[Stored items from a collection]
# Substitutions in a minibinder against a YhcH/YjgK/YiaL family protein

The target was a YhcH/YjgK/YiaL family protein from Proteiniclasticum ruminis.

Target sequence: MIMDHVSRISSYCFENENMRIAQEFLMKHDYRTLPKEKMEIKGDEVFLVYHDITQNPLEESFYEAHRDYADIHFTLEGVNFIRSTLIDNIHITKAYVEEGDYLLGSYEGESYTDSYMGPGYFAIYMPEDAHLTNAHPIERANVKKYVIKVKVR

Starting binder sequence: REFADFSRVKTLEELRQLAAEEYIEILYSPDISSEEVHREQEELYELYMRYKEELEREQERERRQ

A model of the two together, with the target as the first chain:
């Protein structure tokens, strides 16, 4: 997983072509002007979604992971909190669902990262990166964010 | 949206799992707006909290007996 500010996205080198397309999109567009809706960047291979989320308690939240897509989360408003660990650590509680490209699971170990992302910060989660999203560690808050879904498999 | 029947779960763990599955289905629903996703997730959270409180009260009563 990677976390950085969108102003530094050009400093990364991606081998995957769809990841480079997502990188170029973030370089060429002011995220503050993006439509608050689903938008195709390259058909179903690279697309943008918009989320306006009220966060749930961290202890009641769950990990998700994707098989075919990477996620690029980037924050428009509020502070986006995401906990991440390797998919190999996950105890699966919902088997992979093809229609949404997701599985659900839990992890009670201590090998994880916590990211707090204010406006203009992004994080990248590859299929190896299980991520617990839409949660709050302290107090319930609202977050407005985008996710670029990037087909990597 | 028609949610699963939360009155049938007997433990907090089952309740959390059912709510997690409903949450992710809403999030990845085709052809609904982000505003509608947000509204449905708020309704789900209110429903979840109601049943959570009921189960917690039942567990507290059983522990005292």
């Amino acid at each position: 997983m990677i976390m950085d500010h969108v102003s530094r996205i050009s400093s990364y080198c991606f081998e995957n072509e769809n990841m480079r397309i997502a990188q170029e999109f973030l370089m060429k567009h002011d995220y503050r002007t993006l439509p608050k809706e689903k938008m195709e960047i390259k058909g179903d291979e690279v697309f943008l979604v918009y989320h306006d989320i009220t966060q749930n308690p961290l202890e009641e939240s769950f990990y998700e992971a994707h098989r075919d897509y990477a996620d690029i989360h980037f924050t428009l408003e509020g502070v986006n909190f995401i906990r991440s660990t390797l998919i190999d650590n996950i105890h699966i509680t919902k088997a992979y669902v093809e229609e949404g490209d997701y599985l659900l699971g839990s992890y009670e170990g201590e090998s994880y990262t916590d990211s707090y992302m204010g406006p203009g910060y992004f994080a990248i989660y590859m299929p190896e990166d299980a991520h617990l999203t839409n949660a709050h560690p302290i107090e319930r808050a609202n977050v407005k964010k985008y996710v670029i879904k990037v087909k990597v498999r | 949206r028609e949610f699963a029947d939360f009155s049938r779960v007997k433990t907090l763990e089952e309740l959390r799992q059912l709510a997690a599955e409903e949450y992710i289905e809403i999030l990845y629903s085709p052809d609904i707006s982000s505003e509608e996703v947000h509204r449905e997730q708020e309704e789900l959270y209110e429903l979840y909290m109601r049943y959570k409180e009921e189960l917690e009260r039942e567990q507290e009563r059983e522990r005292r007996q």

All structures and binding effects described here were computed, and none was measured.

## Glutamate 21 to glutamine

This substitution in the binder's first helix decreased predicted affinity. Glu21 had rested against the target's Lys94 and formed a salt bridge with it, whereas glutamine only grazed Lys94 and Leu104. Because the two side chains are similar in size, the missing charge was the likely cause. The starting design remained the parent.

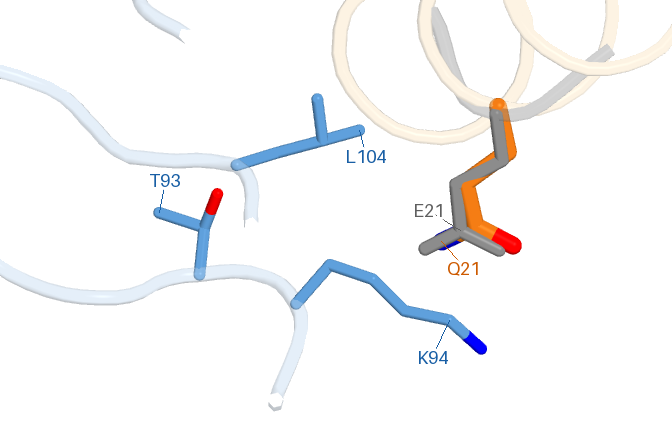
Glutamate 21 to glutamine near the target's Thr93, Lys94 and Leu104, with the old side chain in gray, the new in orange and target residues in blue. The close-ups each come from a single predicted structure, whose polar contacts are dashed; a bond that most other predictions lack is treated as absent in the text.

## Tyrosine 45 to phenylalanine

* * *

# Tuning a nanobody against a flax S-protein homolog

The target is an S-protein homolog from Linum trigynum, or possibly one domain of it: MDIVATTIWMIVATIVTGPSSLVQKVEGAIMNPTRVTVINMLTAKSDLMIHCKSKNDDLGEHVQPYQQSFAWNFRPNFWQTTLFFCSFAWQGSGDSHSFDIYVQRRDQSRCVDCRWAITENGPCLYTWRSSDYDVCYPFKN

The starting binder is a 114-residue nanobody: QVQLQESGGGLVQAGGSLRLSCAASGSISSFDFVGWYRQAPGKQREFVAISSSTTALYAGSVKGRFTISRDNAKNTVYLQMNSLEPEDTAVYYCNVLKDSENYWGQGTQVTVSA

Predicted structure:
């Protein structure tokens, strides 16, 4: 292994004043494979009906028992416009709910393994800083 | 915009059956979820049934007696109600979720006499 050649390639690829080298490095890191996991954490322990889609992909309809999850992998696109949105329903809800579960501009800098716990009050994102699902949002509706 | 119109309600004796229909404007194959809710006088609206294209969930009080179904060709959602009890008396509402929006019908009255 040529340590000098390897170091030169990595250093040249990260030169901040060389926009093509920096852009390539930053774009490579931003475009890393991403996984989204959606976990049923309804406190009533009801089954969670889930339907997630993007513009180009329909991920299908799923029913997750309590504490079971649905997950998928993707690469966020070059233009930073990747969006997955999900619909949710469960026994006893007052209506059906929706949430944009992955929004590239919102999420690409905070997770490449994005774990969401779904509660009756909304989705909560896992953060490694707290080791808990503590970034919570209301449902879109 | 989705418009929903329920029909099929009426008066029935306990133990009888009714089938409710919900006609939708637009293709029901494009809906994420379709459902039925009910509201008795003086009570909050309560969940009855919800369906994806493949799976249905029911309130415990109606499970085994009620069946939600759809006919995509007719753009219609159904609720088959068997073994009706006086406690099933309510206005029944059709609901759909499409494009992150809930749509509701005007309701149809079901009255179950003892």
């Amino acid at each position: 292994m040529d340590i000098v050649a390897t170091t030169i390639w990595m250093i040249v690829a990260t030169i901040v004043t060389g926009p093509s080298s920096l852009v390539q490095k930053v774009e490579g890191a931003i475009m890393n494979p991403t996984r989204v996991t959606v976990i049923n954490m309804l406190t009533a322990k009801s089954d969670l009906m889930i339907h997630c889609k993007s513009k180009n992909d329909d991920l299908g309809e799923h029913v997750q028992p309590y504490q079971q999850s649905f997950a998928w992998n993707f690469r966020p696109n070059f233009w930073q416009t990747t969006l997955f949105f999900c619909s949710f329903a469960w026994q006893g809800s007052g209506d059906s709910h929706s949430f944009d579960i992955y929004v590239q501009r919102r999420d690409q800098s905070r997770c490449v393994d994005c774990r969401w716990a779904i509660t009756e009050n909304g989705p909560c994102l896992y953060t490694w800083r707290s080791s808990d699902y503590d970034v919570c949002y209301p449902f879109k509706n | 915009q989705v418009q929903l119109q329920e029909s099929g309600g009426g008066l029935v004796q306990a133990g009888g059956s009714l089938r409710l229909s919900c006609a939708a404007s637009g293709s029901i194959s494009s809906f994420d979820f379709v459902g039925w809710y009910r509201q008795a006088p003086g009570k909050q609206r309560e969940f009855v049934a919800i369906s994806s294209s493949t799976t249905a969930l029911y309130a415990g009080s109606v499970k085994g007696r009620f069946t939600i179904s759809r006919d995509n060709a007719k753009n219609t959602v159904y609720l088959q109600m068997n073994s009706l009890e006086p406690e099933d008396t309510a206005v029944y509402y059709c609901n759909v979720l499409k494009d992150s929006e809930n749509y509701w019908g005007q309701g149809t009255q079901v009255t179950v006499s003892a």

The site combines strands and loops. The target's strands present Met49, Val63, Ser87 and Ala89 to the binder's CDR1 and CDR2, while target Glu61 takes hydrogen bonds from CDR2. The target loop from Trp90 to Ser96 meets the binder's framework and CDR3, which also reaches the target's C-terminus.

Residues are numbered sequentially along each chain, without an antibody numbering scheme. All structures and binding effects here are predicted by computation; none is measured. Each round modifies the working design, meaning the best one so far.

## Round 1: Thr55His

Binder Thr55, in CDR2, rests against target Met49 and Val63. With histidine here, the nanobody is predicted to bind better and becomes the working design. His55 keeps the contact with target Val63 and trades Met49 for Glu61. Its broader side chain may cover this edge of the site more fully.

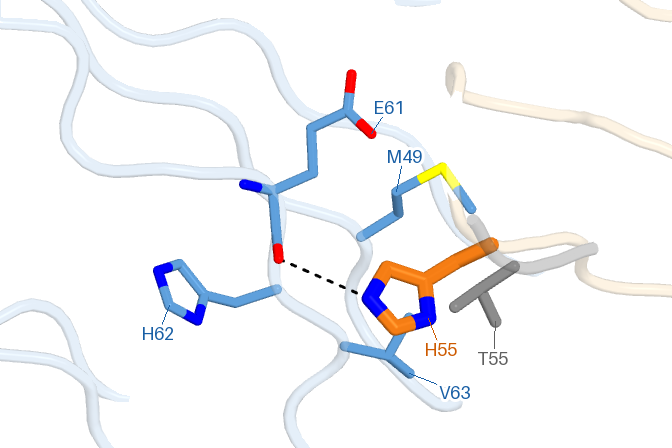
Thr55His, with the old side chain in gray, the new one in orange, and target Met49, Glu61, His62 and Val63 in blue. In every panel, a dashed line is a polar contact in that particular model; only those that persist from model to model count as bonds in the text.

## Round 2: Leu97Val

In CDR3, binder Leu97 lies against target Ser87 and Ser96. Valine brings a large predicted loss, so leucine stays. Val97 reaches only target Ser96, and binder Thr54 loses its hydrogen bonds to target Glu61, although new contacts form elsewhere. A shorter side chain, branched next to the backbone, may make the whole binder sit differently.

==

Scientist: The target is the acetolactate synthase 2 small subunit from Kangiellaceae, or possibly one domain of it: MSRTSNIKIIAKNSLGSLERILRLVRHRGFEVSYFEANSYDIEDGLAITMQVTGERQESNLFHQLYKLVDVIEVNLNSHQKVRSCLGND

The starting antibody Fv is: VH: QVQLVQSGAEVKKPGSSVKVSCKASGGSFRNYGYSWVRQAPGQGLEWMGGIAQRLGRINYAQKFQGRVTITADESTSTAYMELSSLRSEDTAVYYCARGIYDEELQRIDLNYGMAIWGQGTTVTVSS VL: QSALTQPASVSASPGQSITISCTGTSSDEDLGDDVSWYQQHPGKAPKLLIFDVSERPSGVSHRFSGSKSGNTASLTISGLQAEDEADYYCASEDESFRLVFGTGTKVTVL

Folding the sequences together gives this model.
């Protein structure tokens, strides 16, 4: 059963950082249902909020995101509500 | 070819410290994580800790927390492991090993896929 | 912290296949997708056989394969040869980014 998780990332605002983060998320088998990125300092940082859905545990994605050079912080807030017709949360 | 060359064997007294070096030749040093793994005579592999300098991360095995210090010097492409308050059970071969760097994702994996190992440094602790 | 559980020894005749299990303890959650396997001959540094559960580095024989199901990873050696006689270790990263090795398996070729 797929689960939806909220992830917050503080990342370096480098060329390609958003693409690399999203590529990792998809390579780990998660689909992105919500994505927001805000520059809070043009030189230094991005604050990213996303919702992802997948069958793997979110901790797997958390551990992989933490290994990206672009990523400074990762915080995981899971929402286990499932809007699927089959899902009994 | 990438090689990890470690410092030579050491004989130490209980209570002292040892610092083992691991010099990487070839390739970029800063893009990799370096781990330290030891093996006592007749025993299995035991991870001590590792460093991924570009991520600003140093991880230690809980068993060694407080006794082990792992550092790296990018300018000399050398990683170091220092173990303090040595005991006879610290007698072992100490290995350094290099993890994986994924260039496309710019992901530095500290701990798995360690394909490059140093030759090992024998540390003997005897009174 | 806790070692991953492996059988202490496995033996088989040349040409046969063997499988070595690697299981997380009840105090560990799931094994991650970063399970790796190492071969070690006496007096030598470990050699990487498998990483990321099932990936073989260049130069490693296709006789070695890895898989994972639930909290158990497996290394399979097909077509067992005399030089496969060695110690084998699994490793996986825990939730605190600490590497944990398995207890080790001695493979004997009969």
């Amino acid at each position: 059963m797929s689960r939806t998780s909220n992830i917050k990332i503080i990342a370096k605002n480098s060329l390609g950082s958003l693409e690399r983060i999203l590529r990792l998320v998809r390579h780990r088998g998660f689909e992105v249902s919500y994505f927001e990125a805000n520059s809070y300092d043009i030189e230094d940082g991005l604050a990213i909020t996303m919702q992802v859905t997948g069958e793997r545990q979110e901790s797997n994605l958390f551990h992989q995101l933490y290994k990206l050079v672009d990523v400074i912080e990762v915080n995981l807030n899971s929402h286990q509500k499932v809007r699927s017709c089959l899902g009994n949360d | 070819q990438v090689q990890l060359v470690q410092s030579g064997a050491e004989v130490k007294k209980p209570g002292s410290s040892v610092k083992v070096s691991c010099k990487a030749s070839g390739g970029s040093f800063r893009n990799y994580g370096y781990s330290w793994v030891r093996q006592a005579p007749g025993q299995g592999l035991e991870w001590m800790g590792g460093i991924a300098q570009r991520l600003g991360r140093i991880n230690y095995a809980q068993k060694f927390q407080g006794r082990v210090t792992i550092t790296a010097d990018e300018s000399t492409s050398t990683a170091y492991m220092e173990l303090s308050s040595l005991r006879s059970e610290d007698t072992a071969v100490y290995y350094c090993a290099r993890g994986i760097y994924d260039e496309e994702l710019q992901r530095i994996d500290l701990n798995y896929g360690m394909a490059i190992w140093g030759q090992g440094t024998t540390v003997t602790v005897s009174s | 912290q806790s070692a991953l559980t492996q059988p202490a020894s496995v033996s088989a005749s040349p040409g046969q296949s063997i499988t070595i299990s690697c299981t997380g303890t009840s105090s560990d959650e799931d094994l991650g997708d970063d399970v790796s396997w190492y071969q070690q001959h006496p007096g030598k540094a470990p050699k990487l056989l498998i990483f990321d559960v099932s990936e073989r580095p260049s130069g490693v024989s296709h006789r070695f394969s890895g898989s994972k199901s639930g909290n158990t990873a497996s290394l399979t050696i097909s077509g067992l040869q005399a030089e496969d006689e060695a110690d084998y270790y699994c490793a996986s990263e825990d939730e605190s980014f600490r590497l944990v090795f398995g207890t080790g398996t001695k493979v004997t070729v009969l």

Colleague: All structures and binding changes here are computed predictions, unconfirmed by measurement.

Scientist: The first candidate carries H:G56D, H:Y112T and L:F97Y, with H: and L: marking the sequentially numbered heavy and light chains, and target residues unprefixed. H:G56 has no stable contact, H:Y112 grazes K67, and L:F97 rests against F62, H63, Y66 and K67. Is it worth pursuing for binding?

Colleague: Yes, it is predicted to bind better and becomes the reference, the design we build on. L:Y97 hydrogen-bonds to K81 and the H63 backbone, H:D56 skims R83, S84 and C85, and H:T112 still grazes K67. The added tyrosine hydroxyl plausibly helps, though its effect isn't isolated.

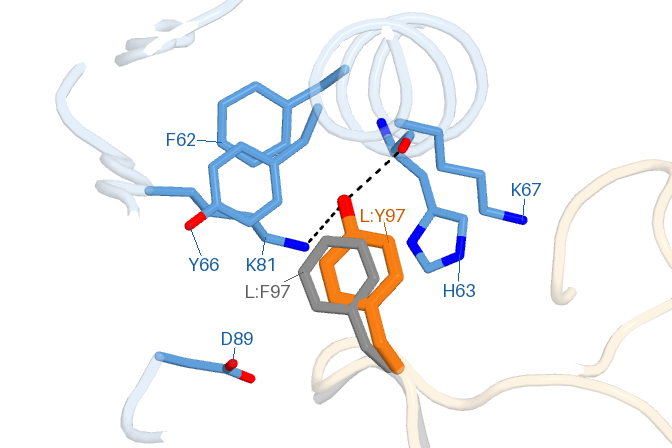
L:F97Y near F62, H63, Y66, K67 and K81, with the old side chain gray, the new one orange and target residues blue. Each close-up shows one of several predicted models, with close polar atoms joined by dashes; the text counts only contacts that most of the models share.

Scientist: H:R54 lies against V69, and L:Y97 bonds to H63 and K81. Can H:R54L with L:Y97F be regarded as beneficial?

● **AIM OF THE EXERCISE**
A copy of each line in the data above that holds the string "close" is needed.

● **TASK SOLUTION**
Glutamate 21 to glutamine near the target's Thr93, Lys94 and Leu104, with the old side chain in gray, the new in orange and target residues in blue. The close-ups each come from a single predicted structure, whose polar contacts are dashed; a bond that most other predictions lack is treated as absent in the text.
L:F97Y near F62, H63, Y66, K67 and K81, with the old side chain gray, the new one orange and target residues blue. Each close-up shows one of several predicted models, with close polar atoms joined by dashes; the text counts only contacts that most of the models share.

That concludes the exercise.